Tre Brown

No. 30 – New York Jets
- Position: Cornerback
- Roster status: Injured reserve

Personal information
- Born: September 24, 1997 (age 28) Tulsa, Oklahoma, U.S.
- Listed height: 5 ft 10 in (1.78 m)
- Listed weight: 186 lb (84 kg)

Career information
- High school: Union (Tulsa)
- College: Oklahoma (2017–2020)
- NFL draft: 2021: 4th round, 137th overall pick

Career history
- Seattle Seahawks (2021–2024); San Francisco 49ers (2025)*; Los Angeles Rams (2025); New York Jets (2025–present);
- * Offseason or practice squad member only

Awards and highlights
- 2× Second-team All-Big 12 (2018, 2020);

Career NFL statistics as of 2025
- Total tackles: 82
- Sacks: 1
- Forced fumbles: 2
- Pass deflections: 8
- Interceptions: 2
- Defensive touchdowns: 1
- Stats at Pro Football Reference

= Tre Brown =

American football player (born 1997)

Reginald "Tre" Brown (born September 24, 1997) is an American professional football cornerback for the New York Jets of the National Football League (NFL). He played college football for the Oklahoma Sooners.

==Early life==
Brown was born as Reginald Brown and raised in Tulsa, Oklahoma, where he attended Union High School. He committed to play cornerback at Oklahoma over schools such as LSU, Florida, USC, and Texas.

==Professional career==

Pre-draft measurables
| Height | Weight | Arm length | Hand span | Wingspan | 40-yard dash | 10-yard split | 20-yard split | 20-yard shuttle | Three-cone drill | Vertical jump | Broad jump | Bench press |
| 5 ft 9+3⁄4 in (1.77 m) | 185 lb (84 kg) | 30+3⁄8 in (0.77 m) | 9+1⁄2 in (0.24 m) | 6 ft 3+1⁄2 in (1.92 m) | 4.42 s | 1.58 s | 2.55 s | 4.27 s | 7.11 s | 38.0 in (0.97 m) | 10 ft 3 in (3.12 m) | 13 reps |
All values from Pro Day

===Seattle Seahawks===
On May 1, 2021, Brown was selected by the Seattle Seahawks in the fourth round of the 2021 NFL draft with the 137th overall pick. On May 21, 2021, after the rookie mini camp, Seahawks signed Brown to a 4-year deal worth $4.1 million with a $640K signing bonus. He was placed on injured reserve on September 7, 2021, with a knee sprain. He was activated on October 15. He suffered a knee injury in Week 11 and was placed on season-ending injured reserve on November 27.

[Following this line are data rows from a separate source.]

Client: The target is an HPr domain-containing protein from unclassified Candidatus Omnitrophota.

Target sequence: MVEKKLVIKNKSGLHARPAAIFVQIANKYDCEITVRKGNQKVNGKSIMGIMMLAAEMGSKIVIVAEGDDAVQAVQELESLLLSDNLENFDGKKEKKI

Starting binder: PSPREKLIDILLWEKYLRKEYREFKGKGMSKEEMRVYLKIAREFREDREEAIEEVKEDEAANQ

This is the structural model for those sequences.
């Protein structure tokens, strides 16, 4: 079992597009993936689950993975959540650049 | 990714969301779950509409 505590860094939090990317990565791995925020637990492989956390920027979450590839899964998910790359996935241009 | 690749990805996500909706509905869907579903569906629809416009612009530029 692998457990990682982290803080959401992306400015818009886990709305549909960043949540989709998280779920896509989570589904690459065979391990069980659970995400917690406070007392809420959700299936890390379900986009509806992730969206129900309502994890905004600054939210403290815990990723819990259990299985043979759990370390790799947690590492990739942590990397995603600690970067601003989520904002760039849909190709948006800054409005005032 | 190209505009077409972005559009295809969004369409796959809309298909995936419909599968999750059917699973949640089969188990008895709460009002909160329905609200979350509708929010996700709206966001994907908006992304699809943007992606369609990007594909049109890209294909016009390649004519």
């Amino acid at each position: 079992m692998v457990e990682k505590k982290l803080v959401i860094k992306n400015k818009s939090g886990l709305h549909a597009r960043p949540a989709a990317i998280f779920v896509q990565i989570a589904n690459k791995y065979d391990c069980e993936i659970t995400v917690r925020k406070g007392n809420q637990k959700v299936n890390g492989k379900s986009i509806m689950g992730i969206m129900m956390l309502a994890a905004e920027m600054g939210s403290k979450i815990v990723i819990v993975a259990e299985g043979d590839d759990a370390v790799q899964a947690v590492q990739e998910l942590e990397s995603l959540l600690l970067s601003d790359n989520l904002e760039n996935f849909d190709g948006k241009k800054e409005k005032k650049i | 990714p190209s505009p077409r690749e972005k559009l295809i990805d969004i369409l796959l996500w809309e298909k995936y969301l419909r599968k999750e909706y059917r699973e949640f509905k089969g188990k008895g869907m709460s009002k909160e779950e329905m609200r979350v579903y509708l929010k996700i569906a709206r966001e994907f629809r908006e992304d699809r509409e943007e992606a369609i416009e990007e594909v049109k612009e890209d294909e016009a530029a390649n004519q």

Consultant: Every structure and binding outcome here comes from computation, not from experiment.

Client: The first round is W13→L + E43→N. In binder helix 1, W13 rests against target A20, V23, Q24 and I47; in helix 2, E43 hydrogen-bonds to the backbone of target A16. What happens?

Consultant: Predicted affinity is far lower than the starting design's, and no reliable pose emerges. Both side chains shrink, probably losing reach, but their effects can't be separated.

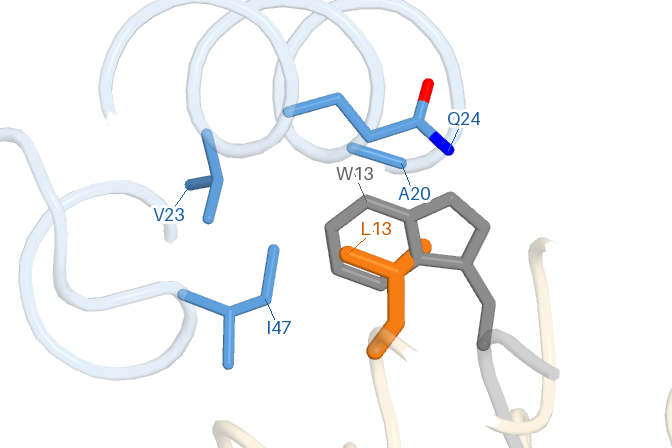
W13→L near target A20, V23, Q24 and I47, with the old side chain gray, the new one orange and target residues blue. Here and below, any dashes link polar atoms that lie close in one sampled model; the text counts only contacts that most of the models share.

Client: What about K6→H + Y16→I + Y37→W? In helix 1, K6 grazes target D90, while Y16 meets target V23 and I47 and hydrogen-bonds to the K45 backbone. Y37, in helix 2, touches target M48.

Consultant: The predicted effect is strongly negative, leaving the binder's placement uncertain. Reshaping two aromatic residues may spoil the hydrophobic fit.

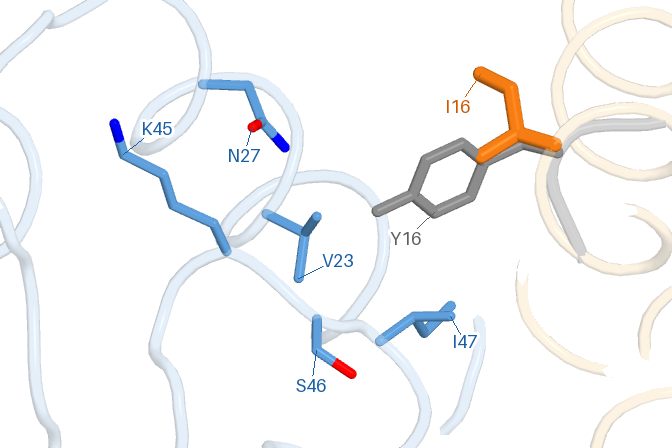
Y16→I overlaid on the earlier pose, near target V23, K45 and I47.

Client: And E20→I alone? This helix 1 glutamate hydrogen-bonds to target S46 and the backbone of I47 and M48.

Brown was placed on the Active/physically unable to perform list on July 26, 2022. He was placed on the reserve list to start the season on August 28, 2022. He was activated on November 15.

===San Francisco 49ers===
On March 12, 2025, Brown signed with the San Francisco 49ers. On August 21, 2025, Brown was placed on injured reserve, and later released.

===Los Angeles Rams===
On September 16, 2025, Brown signed with the Los Angeles Rams. He was waived by Los Angeles on October 28.

===New York Jets===
On November 11, 2025, Brown was signed to the New York Jets practice squad. He was promoted to the active roster on December 27.

On August 30, 2026, Brown was placed on injured reserve.